Australia’s thirst for wine from lesser-known grape varieties is on the rise. Entries in the iconic Australian Alternative Varieties Wine Show have grown exponentially in recent years, and according to Wine Australia, when we’re talking wine, Australians prefer to pour a white wine. So, what are some good white wines to try beyond the usual suspects of chardonnay, pinot grigio, sauvignon blanc and riesling?
The coasts of Galicia, Spain and northern Portugal are home to albariño. In Australia, the origins of this white wine were somewhat obscured until DNA testing confirmed that early albariño plantings were, in fact, the French grape savagnin. Mystery solved, albariño can now be found producing a dry white wine, usually unoaked with refreshing acidity and often with a light spritz on the palate. Bursting with white blossoms, ripe green apple, stone and citrus fruit flavours, albariño, like sauvignon blanc, works well with seafood, especially oysters, octopus, fish tacos and seafood risottos.
Top pick: Marieta Albariño
Vermentino grapes are grown throughout Italy and thought to have been imported from Spain during the Middle Ages. Areas such as Liguria, Tuscany and the island of Sardinia are known for vermentino, as is the south of France and the island of Corsica. A 1970s arrival to Australia, vermentino has flavours of ripe green apple, lemon and fresh herbs, with a nutty almond finish. Like sauvignon blanc or semillon, this white wine makes a great aperitif and pairs well with salads and grilled fish. Richer styles of vermentino partner perfectly with lobster and tomato-based pasta dishes.
Top pick: Amore Bello Vermentino
Viognier is originally from Northern Rhône, France and dates from the 1970s in Australia. It can produce several types of white wine, including dessert wine.
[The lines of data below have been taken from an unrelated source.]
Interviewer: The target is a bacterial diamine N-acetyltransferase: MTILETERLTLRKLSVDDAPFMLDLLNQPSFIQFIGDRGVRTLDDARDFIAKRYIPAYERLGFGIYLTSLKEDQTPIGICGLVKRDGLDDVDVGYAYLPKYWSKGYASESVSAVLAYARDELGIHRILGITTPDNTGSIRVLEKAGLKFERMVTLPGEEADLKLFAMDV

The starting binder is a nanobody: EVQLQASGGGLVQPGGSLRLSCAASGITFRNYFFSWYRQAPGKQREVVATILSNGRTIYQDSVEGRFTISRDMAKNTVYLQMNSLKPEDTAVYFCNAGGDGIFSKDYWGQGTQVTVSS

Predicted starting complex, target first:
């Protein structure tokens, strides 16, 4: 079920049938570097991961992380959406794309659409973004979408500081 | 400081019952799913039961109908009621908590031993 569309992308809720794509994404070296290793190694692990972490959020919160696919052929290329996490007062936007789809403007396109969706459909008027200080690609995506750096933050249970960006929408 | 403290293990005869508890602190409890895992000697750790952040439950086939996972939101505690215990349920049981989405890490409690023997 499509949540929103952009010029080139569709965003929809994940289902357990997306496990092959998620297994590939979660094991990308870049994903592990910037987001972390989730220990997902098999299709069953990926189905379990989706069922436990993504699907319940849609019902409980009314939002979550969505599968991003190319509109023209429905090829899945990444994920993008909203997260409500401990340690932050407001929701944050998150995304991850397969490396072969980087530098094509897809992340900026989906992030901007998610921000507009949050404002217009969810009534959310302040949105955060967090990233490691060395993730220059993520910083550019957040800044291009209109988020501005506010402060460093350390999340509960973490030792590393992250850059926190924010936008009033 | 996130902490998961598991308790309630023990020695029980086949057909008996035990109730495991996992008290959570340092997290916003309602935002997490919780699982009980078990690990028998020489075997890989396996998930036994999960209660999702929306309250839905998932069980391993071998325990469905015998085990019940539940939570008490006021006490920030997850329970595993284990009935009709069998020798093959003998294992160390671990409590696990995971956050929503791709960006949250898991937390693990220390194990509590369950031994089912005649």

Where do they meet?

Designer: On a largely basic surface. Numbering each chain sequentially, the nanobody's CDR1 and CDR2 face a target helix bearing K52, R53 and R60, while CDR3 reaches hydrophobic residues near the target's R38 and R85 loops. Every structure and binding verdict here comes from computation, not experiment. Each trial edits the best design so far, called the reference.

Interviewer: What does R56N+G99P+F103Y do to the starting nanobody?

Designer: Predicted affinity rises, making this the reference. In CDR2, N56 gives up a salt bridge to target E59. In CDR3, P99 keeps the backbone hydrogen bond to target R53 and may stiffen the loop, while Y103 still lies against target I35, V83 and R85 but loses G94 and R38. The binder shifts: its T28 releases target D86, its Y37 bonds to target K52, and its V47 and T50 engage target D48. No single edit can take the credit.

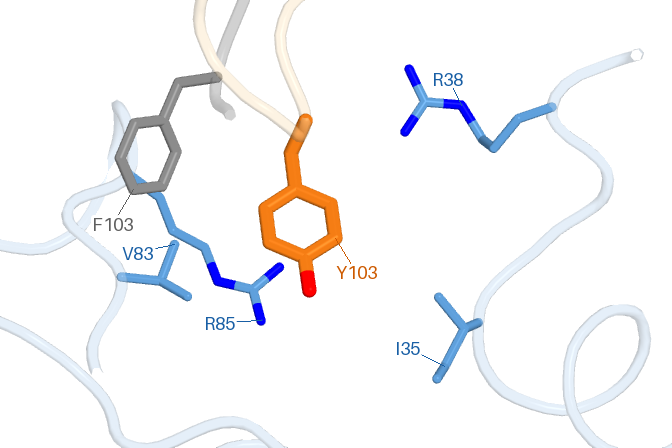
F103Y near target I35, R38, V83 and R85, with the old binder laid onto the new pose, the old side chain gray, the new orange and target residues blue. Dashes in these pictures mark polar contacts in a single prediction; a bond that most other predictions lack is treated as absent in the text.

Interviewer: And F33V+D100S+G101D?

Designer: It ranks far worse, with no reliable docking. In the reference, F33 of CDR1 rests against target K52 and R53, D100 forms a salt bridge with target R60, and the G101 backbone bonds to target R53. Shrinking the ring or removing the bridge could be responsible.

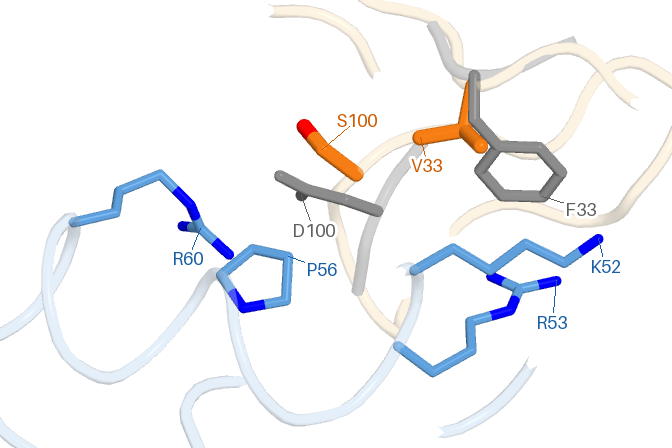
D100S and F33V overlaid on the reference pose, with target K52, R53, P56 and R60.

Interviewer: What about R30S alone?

Dry white wine styles range from light and fresh to rich and full-bodied. Filled with jasmine and honeysuckle, juicy stone fruit, quince and tropical fruit, viognier can be similar to chardonnay but more aromatic, and fresh like a sauvignon blanc but with lower acidity. It has excellent food-matching capacity and options include crab, lobster, fish, chicken and pork. It also goes well with lightly spiced foods like chicken korma.
Top pick: Yalumba Y Series Viognier
An Austrian native, grüner veltliner brings a spicy twist to dry white wines. Grüner, as it is often shortened to, produces a range of styles from light and crisp such as pinot grigio, to full-flavoured wines with the rich generosity of pinot gris. Expect juicy grapefruit and lemon citrus alongside peach and nectarine stone fruit, topped off with moreish peppery spice and maybe even a hint of tropical fruit. Grüner pairs just as well with sushi, sashimi and fresh Asian salads as it does with chicken, pork or lentil stews.
Top pick: Tempus Two Graphite Grüner Veltliner
Verdelho is a stalwart of wines from the Portuguese islands of Madeira and the Azores. Arriving on Australian shores in 1825, most of the world’s verdelho vines can now be found in Australia. Verdelho produces refreshing white wine packed with lemons and limes, ripe tropical fruit such as passionfruit and pineapple, and a dash of ginger. Crisp and dry like an unoaked chardonnay, verdelho is at home with oysters and prawns fresh from the ocean, grilled fish or roasted vegetables and chicken. It does equally well with spicy dishes, especially a zingy Vietnamese salad or soup.